Records from a data collection:
====================
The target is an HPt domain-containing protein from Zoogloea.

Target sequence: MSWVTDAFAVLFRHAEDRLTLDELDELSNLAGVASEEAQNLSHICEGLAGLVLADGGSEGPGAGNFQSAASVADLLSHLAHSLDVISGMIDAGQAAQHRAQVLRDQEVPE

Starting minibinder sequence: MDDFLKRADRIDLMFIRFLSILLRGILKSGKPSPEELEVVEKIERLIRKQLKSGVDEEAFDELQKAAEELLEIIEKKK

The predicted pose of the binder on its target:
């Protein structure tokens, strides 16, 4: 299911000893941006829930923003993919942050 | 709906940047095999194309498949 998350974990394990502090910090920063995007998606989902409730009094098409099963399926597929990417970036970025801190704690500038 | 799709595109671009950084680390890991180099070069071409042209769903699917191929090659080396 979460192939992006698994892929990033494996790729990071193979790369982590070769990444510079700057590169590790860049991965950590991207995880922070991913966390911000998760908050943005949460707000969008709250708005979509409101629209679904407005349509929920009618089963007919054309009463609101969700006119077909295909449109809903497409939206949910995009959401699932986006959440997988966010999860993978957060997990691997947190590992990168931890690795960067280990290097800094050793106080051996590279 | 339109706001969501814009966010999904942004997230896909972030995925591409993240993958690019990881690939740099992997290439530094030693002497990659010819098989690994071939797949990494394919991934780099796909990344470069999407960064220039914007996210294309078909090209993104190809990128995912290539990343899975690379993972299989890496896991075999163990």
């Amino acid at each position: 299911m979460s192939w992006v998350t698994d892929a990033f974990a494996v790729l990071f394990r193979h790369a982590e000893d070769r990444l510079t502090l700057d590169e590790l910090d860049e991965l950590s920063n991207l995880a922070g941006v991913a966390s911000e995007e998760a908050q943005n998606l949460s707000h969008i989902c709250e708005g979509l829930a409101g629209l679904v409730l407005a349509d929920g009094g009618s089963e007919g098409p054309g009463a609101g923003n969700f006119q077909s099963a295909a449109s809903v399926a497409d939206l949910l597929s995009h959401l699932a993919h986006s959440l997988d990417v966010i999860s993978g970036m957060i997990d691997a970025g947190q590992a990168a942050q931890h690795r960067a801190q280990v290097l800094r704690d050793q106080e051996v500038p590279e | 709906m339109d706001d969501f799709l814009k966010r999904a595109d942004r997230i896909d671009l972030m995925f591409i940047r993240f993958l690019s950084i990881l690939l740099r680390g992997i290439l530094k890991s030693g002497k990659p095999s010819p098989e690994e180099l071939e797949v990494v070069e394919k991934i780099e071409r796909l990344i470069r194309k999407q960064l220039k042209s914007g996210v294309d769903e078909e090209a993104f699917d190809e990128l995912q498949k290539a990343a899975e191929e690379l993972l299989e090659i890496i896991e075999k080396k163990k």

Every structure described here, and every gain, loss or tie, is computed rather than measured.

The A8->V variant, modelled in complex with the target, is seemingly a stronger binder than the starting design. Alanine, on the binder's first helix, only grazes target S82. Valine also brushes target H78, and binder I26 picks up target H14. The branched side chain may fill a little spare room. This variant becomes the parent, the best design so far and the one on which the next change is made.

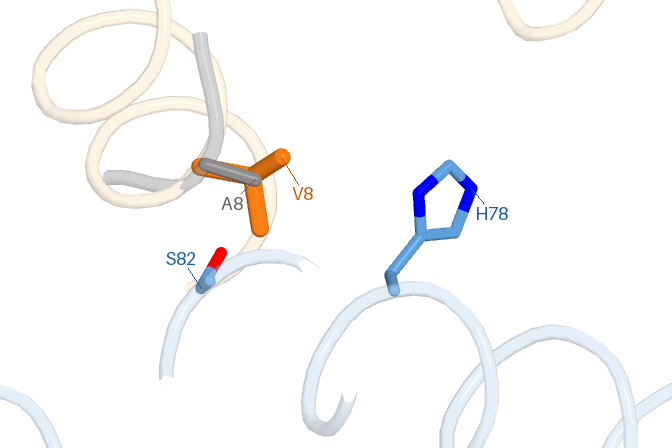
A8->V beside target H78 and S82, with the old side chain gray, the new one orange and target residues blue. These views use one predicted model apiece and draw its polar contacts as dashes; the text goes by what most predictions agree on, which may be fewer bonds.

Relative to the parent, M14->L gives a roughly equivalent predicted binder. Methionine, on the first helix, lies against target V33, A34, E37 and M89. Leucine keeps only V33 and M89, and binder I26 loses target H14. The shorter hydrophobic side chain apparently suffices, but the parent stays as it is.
====================
YOUR INSTRUCTIONS
Search the data for "A8->V beside target". Beginning with that line, set down every line through the last exactly.

TASK RESPONSE
A8->V beside target H78 and S82, with the old side chain gray, the new one orange and target residues blue. These views use one predicted model apiece and draw its polar contacts as dashes; the text goes by what most predictions agree on, which may be fewer bonds.

Relative to the parent, M14->L gives a roughly equivalent predicted binder. Methionine, on the first helix, lies against target V33, A34, E37 and M89. Leucine keeps only V33 and M89, and binder I26 loses target H14. The shorter hydrophobic side chain apparently suffices, but the parent stays as it is.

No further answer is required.